WORK REQUEST
Could you write out the opening lines of the data, word for word, stopping after the line that contains "The two are"?

RECORDS SUPPLIED

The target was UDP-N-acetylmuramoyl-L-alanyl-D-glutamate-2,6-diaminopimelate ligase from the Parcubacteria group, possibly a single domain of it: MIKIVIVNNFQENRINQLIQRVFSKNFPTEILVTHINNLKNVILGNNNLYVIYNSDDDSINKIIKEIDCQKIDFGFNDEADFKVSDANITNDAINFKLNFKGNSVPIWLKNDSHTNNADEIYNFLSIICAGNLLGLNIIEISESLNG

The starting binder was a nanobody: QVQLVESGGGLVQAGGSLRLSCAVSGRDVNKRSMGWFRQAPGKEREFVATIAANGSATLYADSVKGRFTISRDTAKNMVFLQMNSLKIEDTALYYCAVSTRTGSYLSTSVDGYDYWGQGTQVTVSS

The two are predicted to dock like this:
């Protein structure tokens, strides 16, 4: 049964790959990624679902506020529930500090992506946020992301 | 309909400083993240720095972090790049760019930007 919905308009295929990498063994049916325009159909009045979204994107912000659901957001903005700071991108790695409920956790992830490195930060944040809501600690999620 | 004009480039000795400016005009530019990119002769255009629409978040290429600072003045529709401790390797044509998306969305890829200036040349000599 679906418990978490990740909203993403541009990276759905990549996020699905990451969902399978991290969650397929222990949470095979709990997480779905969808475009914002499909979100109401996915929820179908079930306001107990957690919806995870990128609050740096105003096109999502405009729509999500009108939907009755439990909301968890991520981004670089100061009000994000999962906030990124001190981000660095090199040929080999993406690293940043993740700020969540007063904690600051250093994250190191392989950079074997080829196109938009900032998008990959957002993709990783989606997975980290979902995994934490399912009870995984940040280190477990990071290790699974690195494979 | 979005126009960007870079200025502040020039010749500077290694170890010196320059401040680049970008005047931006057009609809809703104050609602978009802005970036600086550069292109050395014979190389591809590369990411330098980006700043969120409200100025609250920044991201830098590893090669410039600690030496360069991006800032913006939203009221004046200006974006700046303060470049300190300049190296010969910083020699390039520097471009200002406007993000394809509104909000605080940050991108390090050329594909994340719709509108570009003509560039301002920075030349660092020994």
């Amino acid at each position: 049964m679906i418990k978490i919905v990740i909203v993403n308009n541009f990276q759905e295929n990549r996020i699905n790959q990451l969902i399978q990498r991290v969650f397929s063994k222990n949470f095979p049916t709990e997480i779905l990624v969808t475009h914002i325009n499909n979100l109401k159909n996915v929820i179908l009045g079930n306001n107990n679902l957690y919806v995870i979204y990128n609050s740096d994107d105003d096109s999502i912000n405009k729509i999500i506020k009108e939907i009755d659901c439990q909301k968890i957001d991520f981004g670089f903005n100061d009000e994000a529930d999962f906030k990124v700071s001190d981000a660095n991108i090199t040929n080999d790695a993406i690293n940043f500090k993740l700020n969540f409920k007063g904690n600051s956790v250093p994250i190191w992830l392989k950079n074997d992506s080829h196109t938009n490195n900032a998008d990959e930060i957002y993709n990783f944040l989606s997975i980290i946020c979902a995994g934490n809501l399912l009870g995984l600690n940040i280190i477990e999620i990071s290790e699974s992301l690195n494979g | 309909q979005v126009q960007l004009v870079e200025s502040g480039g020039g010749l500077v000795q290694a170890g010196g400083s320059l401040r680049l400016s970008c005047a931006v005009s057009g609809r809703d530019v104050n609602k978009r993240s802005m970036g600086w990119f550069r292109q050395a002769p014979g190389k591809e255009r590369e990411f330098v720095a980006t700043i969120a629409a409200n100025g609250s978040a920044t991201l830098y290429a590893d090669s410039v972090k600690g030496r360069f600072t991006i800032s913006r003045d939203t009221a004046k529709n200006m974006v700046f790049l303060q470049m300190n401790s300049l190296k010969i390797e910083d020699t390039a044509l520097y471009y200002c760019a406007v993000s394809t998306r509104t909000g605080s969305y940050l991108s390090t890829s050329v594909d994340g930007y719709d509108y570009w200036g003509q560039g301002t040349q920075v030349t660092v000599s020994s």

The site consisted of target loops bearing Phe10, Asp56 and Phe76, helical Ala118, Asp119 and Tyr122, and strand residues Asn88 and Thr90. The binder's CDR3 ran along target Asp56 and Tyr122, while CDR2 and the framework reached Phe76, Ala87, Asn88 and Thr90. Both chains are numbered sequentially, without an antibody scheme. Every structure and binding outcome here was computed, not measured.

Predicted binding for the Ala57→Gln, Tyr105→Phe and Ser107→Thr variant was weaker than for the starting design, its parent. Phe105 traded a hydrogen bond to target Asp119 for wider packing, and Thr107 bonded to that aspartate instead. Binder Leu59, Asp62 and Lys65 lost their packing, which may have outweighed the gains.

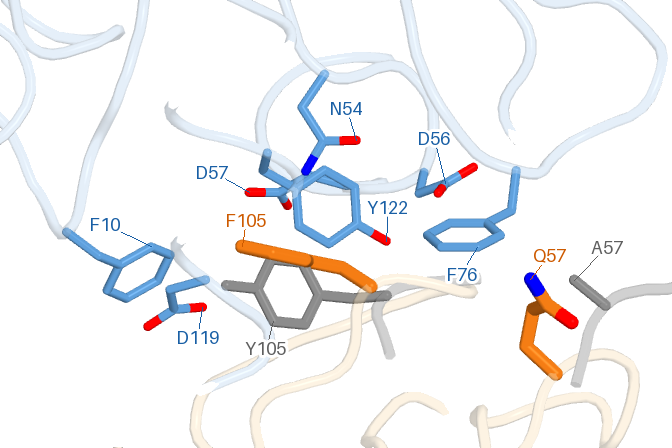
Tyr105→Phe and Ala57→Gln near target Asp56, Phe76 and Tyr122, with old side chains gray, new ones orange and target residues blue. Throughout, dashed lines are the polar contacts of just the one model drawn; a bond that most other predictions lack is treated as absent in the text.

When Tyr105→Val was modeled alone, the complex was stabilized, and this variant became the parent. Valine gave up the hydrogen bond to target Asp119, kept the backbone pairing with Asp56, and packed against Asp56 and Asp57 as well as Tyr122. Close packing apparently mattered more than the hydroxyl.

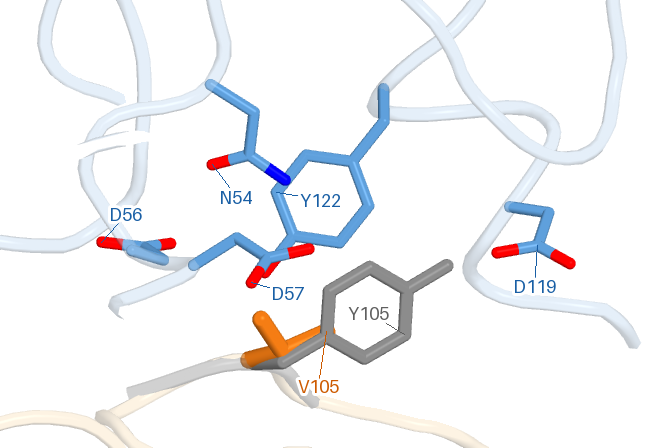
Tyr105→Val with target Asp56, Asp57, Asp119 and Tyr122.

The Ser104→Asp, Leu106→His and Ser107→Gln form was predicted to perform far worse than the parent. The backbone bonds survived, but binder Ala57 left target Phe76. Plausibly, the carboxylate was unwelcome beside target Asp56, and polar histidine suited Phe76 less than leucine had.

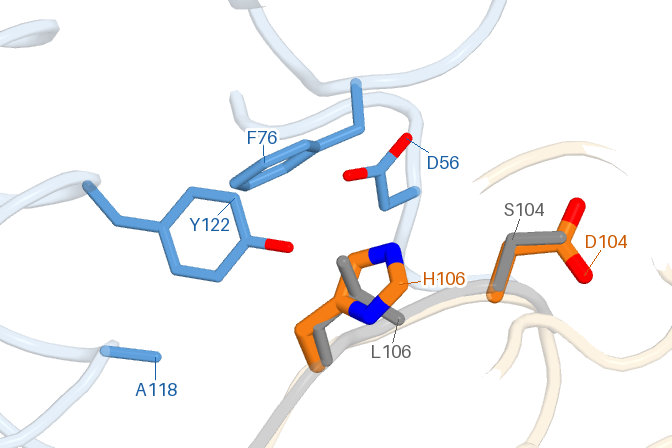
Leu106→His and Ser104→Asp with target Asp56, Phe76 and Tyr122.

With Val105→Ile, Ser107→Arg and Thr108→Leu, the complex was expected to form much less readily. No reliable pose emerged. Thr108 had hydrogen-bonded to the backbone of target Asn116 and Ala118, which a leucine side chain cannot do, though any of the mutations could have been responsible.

WRITTEN REPLY
The target was UDP-N-acetylmuramoyl-L-alanyl-D-glutamate-2,6-diaminopimelate ligase from the Parcubacteria group, possibly a single domain of it: MIKIVIVNNFQENRINQLIQRVFSKNFPTEILVTHINNLKNVILGNNNLYVIYNSDDDSINKIIKEIDCQKIDFGFNDEADFKVSDANITNDAINFKLNFKGNSVPIWLKNDSHTNNADEIYNFLSIICAGNLLGLNIIEISESLNG

The starting binder was a nanobody: QVQLVESGGGLVQAGGSLRLSCAVSGRDVNKRSMGWFRQAPGKEREFVATIAANGSATLYADSVKGRFTISRDTAKNMVFLQMNSLKIEDTALYYCAVSTRTGSYLSTSVDGYDYWGQGTQVTVSS

The two are predicted to dock like this:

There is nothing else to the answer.